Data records
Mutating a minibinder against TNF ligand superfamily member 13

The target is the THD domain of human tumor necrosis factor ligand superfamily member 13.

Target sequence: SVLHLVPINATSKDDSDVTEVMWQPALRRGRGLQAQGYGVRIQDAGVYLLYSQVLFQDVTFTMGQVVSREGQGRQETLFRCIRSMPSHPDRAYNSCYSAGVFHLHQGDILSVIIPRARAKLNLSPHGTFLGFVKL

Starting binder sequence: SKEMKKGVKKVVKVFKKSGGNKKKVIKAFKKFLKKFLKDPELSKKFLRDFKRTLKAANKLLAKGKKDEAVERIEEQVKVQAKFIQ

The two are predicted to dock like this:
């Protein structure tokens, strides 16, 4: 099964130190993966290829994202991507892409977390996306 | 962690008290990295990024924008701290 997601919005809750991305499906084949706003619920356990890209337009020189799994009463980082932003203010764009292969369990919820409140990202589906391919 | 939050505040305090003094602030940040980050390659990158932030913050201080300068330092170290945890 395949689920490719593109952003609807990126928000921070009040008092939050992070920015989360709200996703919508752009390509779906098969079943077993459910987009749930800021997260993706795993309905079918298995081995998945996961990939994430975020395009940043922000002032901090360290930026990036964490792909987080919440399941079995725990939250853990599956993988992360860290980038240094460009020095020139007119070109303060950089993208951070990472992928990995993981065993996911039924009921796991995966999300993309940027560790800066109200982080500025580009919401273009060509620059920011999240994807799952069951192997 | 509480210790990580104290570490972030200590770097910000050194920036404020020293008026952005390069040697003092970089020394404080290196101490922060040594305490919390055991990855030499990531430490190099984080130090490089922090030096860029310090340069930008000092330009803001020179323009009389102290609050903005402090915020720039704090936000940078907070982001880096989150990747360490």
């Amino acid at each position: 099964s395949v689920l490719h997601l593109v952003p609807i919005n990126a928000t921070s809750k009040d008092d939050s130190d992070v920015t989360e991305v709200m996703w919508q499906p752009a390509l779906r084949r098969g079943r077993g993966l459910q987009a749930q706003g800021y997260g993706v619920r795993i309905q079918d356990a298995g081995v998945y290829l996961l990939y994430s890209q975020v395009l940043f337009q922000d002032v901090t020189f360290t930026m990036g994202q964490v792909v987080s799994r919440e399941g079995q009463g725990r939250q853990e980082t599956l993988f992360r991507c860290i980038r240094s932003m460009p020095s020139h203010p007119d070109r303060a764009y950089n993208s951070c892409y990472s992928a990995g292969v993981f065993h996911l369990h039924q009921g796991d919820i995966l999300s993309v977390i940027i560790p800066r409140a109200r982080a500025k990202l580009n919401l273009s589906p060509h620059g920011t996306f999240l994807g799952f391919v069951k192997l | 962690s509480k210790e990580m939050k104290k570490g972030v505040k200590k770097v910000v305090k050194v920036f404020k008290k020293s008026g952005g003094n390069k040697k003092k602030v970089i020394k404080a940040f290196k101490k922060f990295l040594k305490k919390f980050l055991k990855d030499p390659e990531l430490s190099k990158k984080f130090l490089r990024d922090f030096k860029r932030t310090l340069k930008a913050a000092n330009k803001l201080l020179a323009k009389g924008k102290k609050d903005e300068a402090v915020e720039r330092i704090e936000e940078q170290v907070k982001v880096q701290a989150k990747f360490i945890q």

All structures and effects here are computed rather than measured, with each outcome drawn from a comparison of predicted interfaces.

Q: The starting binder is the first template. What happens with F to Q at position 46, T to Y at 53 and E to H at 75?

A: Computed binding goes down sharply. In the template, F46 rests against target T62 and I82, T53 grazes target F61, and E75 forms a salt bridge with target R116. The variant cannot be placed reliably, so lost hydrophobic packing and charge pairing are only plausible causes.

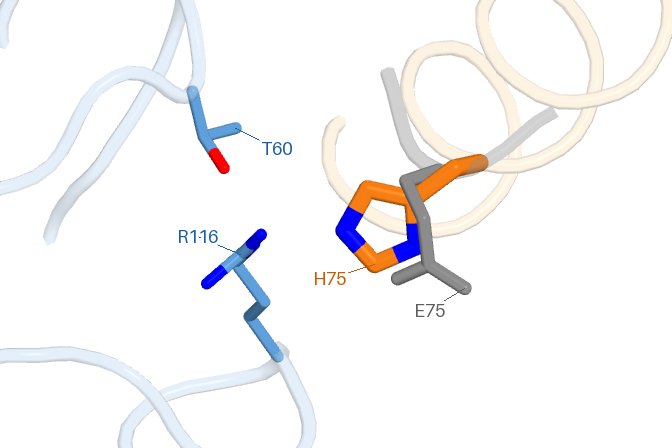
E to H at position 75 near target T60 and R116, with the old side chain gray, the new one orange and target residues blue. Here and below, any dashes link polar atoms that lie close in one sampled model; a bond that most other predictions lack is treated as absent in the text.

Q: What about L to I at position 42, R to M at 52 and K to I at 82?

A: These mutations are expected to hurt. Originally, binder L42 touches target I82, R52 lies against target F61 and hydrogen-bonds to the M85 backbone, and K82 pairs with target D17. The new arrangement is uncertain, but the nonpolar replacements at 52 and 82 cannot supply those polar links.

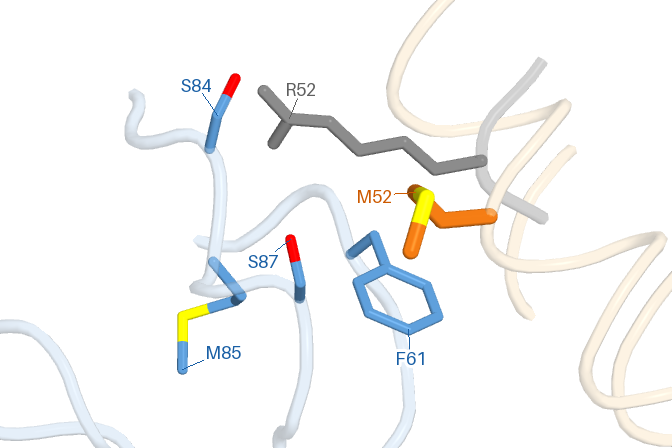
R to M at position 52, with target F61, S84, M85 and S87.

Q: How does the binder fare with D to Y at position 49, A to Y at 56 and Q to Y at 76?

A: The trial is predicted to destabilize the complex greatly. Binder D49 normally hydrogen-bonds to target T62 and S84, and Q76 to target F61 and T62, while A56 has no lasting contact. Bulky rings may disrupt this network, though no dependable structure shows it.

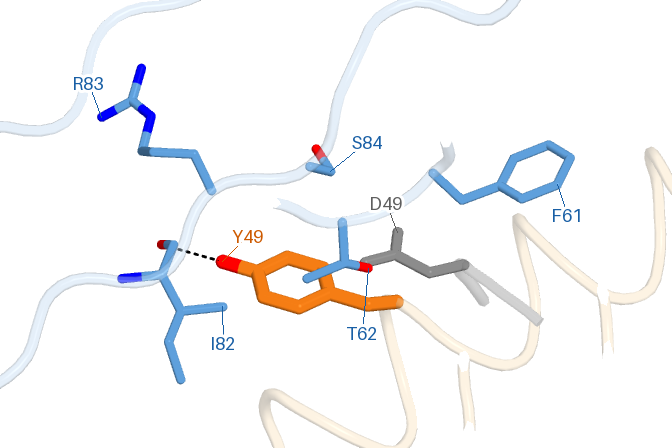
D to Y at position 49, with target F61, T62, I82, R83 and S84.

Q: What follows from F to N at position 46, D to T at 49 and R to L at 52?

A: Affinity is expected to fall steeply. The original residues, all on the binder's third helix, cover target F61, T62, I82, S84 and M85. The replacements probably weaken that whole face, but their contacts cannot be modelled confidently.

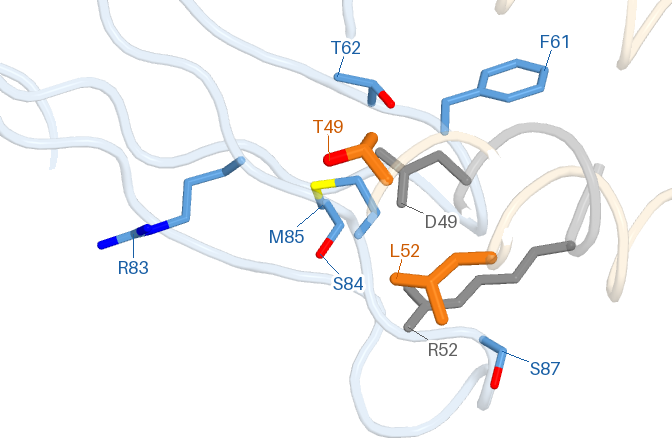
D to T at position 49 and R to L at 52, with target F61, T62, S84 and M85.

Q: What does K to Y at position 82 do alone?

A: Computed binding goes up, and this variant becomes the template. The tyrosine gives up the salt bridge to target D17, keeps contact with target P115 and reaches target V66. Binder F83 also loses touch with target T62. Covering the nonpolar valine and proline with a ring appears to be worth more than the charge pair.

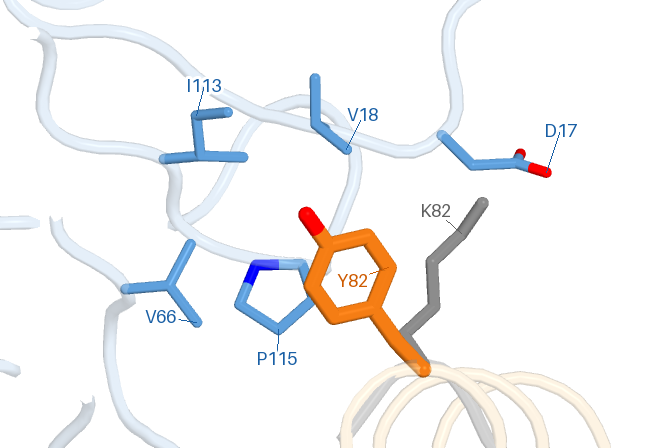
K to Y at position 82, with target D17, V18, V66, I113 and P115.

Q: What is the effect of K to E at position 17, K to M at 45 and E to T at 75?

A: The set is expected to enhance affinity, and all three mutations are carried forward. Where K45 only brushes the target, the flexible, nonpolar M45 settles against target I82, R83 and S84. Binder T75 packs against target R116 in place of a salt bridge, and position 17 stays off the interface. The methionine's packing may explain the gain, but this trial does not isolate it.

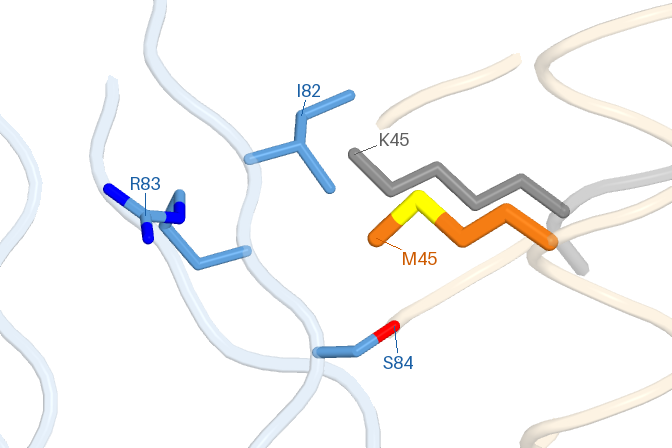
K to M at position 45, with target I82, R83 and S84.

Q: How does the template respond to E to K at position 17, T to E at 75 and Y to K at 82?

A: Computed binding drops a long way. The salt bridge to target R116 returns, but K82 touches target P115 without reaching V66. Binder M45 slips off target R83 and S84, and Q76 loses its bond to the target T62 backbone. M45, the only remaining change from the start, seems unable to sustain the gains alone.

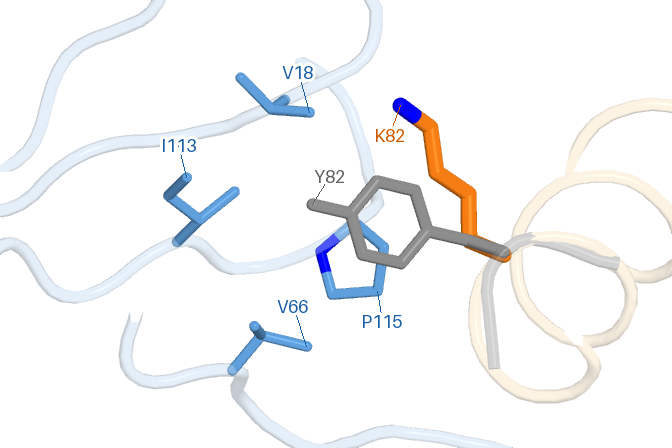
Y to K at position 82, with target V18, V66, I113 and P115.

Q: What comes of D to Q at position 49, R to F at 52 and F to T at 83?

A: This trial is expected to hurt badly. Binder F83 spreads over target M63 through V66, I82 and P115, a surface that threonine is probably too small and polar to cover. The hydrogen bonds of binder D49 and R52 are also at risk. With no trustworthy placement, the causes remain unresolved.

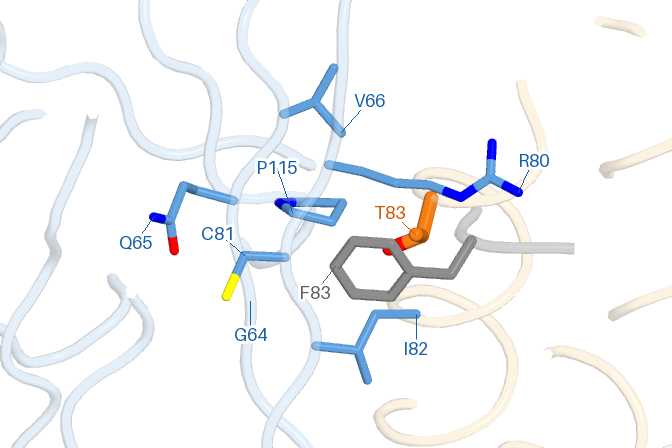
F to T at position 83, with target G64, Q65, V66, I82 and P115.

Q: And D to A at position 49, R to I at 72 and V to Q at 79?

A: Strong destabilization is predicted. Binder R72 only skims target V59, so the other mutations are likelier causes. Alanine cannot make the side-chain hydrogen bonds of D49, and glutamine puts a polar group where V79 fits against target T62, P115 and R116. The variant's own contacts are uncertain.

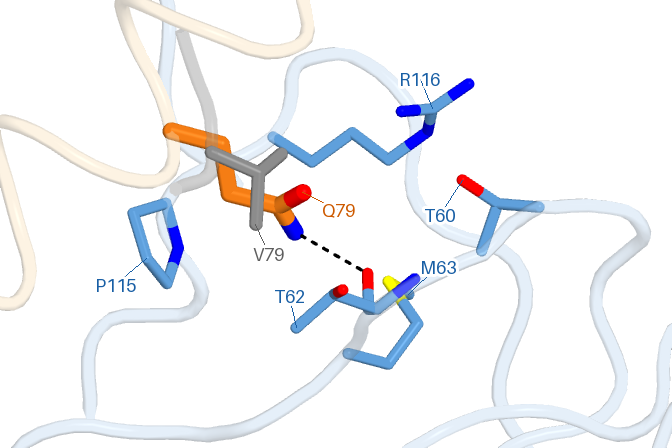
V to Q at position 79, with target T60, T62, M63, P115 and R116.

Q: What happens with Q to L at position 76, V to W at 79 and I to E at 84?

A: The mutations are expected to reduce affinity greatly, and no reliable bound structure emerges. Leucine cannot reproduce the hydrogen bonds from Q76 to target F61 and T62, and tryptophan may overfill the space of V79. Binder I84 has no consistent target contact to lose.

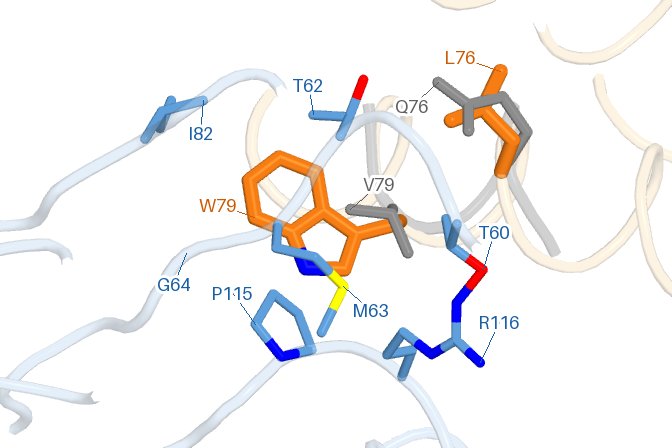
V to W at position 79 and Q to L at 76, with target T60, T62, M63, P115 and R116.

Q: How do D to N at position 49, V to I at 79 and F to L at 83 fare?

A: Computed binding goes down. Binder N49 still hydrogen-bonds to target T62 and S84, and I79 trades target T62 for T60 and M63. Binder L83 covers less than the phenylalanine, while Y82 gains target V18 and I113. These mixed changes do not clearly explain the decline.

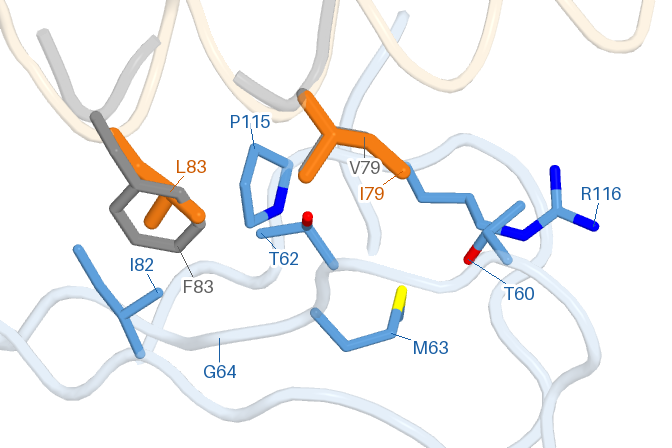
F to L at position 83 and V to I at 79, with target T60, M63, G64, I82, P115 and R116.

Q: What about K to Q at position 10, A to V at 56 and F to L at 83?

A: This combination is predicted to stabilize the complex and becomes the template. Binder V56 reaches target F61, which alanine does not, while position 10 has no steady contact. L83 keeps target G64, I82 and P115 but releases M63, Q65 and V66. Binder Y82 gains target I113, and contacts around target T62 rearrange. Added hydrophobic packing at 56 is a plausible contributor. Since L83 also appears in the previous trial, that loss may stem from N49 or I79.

Exercise aim: From the line holding "Q: The starting" to the line holding "Q: What about L", both included, retype the entries above exactly and drop the pictures.

Result below:
Q: The starting binder is the first template. What happens with F to Q at position 46, T to Y at 53 and E to H at 75?

A: Computed binding goes down sharply. In the template, F46 rests against target T62 and I82, T53 grazes target F61, and E75 forms a salt bridge with target R116. The variant cannot be placed reliably, so lost hydrophobic packing and charge pairing are only plausible causes.

E to H at position 75 near target T60 and R116, with the old side chain gray, the new one orange and target residues blue. Here and below, any dashes link polar atoms that lie close in one sampled model; a bond that most other predictions lack is treated as absent in the text.

Q: What about L to I at position 42, R to M at 52 and K to I at 82?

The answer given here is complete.